EXTRACTED INFORMATION |
--
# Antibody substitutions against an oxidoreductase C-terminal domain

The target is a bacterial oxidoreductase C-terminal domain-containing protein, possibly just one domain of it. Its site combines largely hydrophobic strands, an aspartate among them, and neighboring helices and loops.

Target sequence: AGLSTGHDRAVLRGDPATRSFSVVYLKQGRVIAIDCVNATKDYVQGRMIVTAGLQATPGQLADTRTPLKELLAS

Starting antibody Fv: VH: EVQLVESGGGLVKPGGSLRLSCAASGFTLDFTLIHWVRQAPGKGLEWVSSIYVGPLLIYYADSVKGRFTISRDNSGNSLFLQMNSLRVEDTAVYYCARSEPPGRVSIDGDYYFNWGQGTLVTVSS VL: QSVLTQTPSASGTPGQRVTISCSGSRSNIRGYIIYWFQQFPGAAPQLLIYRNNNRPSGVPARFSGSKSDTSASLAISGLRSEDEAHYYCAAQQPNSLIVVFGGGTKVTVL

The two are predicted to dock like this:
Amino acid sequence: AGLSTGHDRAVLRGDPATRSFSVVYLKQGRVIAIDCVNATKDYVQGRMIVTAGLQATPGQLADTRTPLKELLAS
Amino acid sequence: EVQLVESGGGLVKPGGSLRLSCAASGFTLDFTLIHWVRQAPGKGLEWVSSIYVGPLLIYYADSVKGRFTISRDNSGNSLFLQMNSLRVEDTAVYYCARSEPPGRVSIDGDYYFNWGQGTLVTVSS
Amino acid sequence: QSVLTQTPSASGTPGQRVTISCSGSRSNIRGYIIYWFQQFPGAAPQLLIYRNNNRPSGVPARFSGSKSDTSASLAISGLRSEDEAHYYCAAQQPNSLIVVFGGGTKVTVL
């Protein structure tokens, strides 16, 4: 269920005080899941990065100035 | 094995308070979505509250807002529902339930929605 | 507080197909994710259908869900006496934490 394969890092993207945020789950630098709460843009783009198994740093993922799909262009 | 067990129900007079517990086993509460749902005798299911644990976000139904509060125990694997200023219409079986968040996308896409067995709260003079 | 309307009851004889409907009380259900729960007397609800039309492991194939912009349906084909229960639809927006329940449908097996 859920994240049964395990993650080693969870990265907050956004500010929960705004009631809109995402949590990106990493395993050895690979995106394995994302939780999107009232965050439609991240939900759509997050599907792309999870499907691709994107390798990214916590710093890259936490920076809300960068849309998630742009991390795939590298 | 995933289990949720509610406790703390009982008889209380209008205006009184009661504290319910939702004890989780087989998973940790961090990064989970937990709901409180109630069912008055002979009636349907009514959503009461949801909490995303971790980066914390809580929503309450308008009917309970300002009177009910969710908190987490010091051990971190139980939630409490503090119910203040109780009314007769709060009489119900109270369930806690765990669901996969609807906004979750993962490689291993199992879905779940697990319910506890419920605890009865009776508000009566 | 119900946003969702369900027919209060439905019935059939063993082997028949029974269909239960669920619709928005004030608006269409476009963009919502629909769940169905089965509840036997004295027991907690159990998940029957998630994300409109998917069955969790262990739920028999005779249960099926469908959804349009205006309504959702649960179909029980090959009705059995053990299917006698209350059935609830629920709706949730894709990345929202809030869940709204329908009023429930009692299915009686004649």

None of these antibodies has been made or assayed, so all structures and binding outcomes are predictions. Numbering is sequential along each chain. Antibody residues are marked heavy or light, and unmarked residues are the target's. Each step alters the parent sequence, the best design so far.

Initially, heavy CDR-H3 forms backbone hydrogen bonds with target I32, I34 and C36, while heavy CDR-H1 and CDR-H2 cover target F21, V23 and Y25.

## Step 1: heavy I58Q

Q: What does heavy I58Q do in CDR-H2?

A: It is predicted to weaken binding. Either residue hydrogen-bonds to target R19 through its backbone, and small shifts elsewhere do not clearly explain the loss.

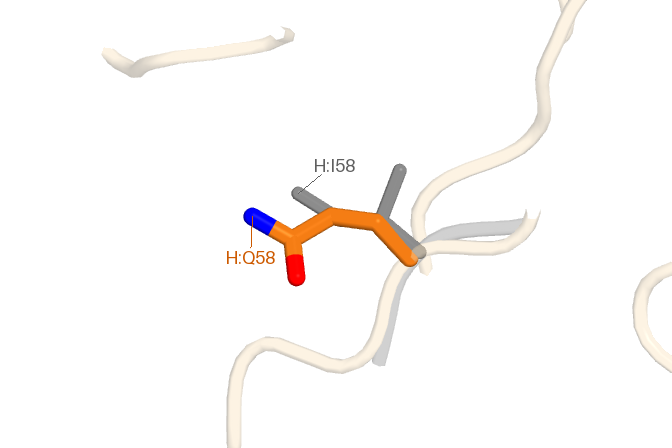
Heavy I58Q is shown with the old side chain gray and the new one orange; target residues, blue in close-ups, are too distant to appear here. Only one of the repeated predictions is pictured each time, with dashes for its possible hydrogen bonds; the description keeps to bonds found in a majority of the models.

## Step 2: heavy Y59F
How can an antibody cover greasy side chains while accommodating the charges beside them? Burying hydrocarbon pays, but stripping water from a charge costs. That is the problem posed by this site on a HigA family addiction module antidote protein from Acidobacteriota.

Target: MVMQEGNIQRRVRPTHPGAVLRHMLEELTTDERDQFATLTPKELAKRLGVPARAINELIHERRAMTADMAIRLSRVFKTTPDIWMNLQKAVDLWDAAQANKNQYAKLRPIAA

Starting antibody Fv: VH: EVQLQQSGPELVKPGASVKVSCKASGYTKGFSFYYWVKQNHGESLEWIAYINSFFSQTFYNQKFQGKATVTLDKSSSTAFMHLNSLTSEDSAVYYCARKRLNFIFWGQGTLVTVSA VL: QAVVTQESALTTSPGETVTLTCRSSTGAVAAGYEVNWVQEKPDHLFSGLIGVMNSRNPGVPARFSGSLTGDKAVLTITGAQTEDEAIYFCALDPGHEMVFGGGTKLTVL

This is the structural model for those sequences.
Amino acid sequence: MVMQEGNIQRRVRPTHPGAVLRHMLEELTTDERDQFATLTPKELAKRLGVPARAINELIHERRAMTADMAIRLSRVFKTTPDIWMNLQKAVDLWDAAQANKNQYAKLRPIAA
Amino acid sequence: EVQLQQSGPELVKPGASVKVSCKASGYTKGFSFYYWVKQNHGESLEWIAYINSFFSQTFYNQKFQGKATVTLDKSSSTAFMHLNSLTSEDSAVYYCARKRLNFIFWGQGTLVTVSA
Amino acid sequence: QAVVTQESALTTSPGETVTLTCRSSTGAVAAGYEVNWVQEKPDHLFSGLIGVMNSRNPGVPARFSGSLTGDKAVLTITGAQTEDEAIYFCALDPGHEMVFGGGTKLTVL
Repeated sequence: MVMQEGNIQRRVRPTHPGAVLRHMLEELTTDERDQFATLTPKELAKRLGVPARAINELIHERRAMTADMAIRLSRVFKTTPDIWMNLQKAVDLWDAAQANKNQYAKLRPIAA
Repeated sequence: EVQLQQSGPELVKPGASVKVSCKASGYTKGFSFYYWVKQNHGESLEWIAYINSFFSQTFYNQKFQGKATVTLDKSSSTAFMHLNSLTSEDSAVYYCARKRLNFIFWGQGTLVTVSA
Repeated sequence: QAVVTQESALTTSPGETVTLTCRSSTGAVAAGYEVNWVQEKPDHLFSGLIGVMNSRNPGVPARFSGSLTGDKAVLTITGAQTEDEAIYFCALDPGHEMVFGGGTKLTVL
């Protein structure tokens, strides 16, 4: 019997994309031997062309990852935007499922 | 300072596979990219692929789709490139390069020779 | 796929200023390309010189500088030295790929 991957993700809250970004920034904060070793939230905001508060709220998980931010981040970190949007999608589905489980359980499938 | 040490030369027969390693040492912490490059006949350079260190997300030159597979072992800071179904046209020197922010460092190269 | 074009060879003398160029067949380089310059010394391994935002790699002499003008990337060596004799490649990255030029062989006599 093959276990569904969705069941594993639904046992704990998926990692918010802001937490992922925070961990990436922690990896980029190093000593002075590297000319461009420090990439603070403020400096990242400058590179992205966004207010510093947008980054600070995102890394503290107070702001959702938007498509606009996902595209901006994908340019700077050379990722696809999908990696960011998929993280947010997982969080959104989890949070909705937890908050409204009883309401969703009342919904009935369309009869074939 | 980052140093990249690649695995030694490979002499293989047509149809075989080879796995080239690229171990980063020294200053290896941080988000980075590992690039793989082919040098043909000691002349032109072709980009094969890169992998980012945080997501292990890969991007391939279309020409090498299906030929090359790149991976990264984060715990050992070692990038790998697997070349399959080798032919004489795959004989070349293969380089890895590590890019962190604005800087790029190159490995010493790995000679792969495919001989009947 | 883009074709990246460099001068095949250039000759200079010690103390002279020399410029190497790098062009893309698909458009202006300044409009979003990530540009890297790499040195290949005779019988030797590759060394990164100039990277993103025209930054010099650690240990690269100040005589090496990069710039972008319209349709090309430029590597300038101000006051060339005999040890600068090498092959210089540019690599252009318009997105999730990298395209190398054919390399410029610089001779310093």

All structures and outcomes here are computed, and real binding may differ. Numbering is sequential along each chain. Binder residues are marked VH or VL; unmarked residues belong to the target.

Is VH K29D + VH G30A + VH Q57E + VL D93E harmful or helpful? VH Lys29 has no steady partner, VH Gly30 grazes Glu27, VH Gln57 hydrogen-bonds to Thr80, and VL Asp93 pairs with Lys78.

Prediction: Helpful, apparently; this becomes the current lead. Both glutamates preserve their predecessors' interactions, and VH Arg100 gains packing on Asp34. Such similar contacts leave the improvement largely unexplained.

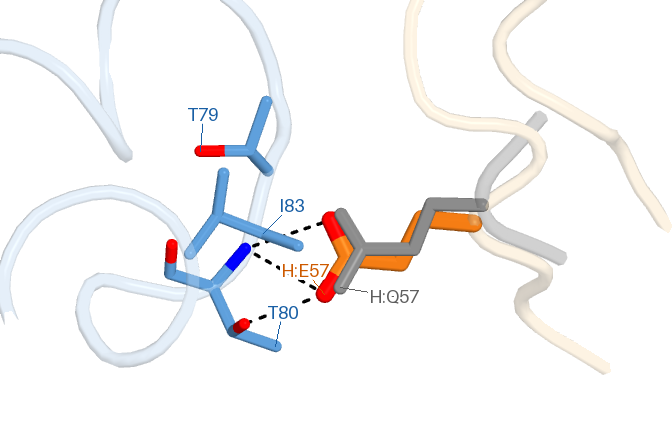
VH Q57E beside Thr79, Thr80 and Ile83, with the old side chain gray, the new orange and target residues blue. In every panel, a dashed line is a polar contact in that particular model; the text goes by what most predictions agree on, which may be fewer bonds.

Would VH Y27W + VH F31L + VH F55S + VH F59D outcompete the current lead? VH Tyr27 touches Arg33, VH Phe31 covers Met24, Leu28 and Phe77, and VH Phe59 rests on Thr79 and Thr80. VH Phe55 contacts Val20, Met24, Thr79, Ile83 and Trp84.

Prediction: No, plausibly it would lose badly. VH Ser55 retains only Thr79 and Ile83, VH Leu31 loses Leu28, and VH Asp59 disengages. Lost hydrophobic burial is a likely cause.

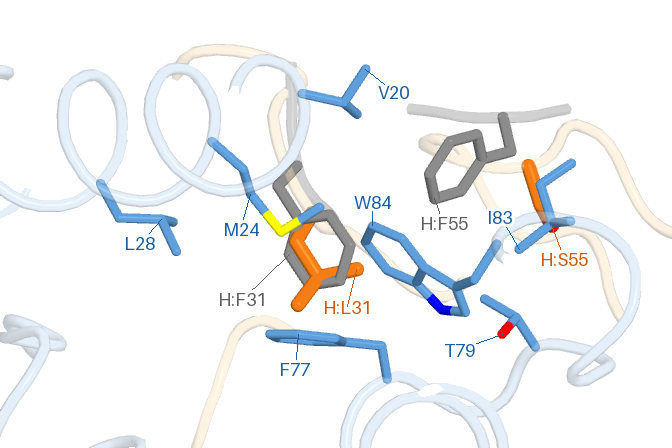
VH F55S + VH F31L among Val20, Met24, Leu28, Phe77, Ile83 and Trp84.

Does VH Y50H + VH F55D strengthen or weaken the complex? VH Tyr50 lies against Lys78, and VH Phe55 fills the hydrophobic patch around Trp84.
--
REQUIRED WORK | The lines above that hold the word "largely" should be found and copied out.

REPLY |
The target is a bacterial oxidoreductase C-terminal domain-containing protein, possibly just one domain of it. Its site combines largely hydrophobic strands, an aspartate among them, and neighboring helices and loops.
Prediction: Helpful, apparently; this becomes the current lead. Both glutamates preserve their predecessors' interactions, and VH Arg100 gains packing on Asp34. Such similar contacts leave the improvement largely unexplained.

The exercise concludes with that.